- [PROBLEM TO SOLVE]
Your task is to gather the lines below that hold the string "related".

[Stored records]
****************

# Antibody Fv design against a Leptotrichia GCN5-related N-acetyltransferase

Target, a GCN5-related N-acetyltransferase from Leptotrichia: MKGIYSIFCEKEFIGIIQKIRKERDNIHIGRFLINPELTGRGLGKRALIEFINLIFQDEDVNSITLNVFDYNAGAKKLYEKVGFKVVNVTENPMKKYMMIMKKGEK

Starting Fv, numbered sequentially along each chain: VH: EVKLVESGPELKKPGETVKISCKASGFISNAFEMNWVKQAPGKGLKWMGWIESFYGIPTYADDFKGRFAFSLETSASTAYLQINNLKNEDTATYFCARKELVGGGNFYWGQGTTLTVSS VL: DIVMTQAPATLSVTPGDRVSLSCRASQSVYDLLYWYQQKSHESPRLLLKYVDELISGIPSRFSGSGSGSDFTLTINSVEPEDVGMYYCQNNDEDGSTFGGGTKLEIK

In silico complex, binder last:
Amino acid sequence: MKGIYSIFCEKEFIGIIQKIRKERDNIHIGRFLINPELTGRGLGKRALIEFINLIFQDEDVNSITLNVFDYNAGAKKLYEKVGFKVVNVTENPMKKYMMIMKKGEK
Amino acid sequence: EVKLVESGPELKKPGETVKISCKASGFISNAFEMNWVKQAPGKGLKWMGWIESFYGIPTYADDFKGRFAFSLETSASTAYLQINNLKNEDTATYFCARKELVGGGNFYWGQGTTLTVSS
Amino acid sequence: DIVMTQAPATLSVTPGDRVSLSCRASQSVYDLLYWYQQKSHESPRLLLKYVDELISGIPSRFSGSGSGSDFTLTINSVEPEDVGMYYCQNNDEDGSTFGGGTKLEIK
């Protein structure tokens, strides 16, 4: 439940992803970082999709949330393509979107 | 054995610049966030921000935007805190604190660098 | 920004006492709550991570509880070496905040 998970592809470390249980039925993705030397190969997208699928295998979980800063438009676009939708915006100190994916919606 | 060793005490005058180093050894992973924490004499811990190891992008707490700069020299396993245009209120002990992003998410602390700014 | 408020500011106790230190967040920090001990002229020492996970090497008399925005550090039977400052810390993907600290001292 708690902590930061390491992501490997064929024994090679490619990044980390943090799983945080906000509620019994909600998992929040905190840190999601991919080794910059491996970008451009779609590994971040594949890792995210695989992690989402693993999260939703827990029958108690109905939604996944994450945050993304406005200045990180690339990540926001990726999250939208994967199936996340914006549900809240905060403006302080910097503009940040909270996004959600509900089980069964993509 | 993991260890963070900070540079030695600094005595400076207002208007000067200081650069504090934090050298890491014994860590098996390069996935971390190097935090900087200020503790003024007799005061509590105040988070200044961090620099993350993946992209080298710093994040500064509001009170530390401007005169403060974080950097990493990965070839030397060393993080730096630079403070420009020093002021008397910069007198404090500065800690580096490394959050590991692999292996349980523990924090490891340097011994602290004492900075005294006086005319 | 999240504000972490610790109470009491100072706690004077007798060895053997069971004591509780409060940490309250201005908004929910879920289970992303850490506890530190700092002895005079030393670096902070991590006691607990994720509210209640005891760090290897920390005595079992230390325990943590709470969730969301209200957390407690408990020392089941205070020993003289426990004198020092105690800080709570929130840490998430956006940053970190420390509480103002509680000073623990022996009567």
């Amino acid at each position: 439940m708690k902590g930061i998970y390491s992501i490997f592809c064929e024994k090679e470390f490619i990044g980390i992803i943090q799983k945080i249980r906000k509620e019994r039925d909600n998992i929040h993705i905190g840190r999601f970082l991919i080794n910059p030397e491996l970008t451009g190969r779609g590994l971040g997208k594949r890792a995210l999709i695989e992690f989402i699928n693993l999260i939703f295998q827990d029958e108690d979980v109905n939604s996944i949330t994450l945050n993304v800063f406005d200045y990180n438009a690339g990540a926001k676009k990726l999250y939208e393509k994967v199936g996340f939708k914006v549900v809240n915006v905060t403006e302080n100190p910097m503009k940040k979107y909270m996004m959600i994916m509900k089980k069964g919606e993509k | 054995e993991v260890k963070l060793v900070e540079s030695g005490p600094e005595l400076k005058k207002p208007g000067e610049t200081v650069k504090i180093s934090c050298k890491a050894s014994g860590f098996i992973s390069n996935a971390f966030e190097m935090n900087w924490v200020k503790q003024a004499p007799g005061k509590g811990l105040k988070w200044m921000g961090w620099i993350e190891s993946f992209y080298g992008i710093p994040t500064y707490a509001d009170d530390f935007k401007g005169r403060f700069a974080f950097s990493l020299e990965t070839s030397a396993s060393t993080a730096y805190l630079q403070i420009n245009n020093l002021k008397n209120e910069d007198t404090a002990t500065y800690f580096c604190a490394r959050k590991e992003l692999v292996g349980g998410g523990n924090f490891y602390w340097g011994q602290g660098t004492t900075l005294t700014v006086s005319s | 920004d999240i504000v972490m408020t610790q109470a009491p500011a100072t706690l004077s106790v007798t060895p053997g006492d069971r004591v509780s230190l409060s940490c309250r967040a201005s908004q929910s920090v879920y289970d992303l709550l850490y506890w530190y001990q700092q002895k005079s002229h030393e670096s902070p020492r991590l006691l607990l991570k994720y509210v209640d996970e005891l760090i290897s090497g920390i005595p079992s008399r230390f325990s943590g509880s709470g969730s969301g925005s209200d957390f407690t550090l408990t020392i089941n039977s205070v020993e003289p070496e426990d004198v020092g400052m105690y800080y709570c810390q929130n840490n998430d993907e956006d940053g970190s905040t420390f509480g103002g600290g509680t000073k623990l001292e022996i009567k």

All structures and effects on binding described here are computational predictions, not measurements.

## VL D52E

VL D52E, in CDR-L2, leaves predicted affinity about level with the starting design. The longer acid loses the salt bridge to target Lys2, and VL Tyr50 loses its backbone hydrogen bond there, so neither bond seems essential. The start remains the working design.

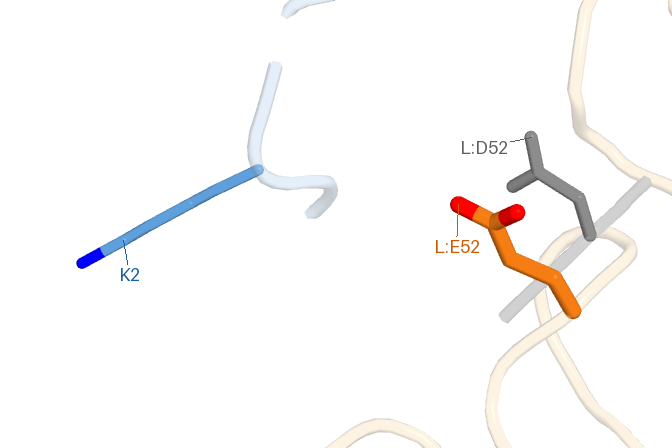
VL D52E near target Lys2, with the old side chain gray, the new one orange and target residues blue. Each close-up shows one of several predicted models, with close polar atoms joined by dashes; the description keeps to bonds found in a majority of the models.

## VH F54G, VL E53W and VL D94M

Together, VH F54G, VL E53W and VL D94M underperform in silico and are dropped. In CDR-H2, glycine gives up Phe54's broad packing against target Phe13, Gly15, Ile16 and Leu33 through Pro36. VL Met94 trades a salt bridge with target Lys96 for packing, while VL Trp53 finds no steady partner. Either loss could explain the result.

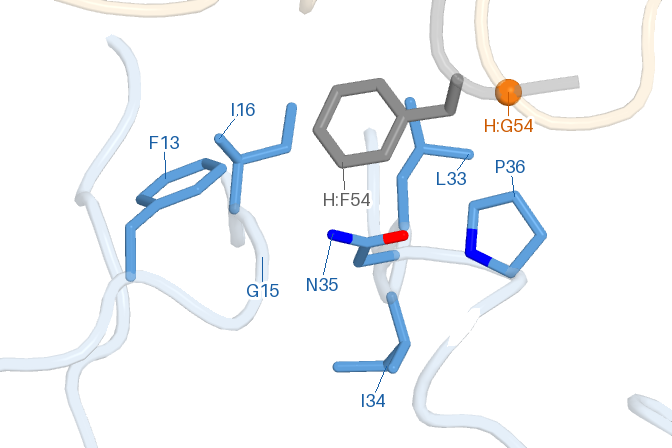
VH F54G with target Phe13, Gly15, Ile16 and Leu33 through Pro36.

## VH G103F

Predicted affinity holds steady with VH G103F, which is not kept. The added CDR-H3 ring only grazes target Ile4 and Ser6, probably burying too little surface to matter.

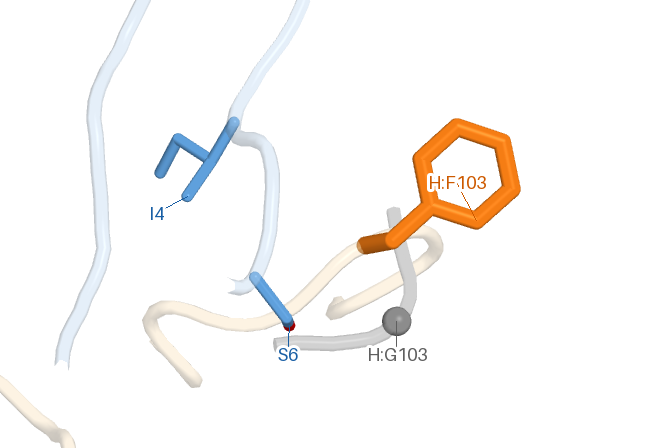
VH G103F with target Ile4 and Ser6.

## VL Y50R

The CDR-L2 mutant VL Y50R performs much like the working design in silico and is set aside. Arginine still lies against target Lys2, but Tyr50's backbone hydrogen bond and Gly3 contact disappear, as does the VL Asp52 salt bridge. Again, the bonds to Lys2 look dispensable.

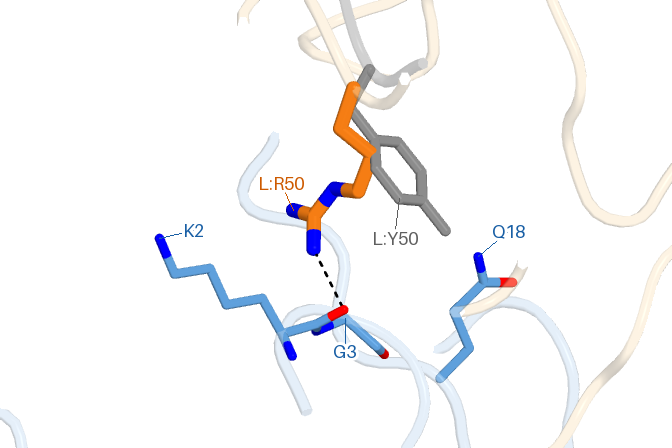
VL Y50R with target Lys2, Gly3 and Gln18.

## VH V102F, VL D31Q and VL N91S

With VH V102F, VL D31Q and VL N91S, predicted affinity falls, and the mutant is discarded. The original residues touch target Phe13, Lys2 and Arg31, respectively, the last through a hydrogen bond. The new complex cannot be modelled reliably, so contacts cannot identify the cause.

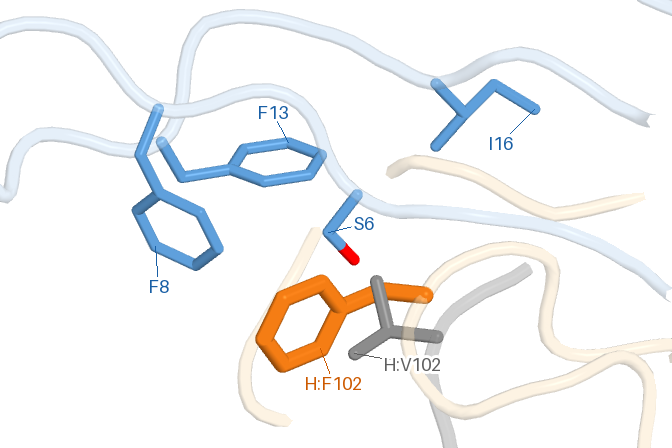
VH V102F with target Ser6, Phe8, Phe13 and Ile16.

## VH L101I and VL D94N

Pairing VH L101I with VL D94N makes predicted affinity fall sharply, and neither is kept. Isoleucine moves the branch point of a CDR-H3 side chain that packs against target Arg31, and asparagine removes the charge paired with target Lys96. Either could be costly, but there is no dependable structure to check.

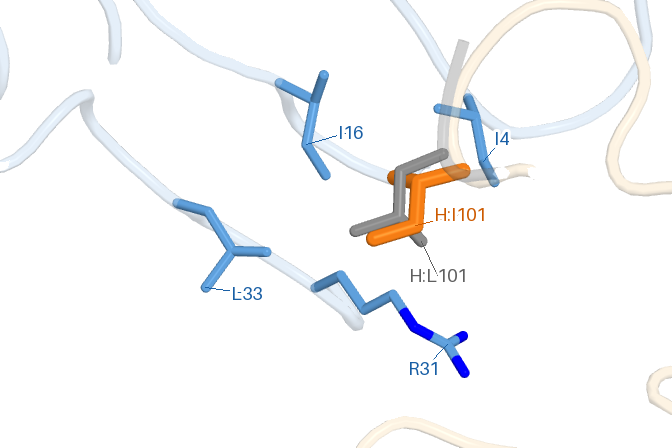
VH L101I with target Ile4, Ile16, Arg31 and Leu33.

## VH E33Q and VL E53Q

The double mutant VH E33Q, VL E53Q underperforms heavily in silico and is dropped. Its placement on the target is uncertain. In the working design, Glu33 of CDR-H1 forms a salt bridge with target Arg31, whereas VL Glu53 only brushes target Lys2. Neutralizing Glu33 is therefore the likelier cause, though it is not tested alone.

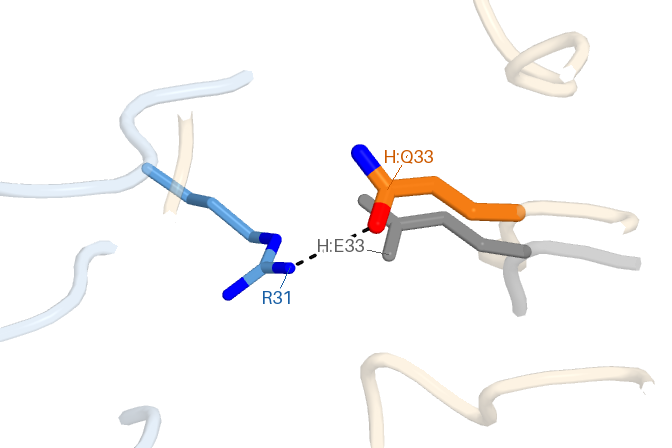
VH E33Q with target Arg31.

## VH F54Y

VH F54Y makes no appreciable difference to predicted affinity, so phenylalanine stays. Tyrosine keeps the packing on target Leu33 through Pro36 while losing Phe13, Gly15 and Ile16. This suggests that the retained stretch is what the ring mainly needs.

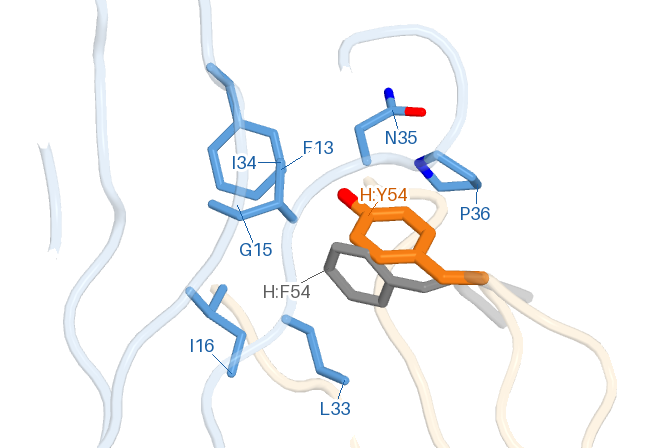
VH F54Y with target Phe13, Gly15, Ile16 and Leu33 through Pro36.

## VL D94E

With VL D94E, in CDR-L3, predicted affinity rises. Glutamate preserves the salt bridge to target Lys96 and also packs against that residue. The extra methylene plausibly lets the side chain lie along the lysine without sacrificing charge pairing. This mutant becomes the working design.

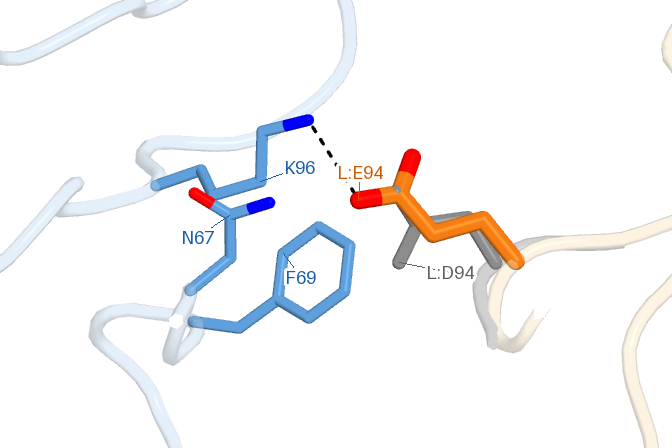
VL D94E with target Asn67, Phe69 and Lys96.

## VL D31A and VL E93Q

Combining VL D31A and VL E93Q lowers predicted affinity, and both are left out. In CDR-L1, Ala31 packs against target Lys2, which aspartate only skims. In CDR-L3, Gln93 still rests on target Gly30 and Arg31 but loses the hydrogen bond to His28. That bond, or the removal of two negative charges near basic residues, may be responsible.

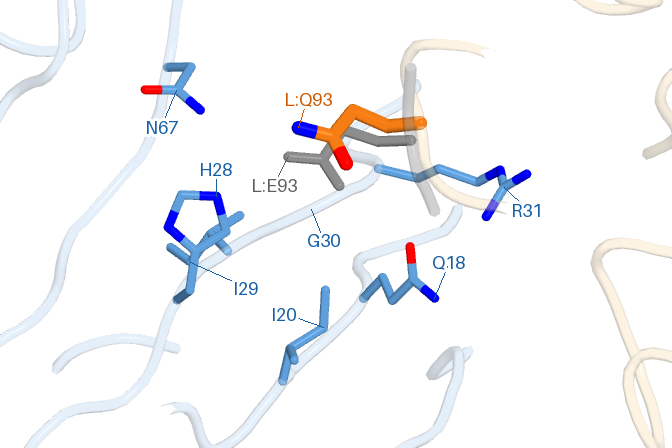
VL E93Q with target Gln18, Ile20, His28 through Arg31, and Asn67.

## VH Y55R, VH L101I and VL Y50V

****************

- [SOLUTION FOR THIS EXERCISE]
# Antibody Fv design against a Leptotrichia GCN5-related N-acetyltransferase
Target, a GCN5-related N-acetyltransferase from Leptotrichia: MKGIYSIFCEKEFIGIIQKIRKERDNIHIGRFLINPELTGRGLGKRALIEFINLIFQDEDVNSITLNVFDYNAGAKKLYEKVGFKVVNVTENPMKKYMMIMKKGEK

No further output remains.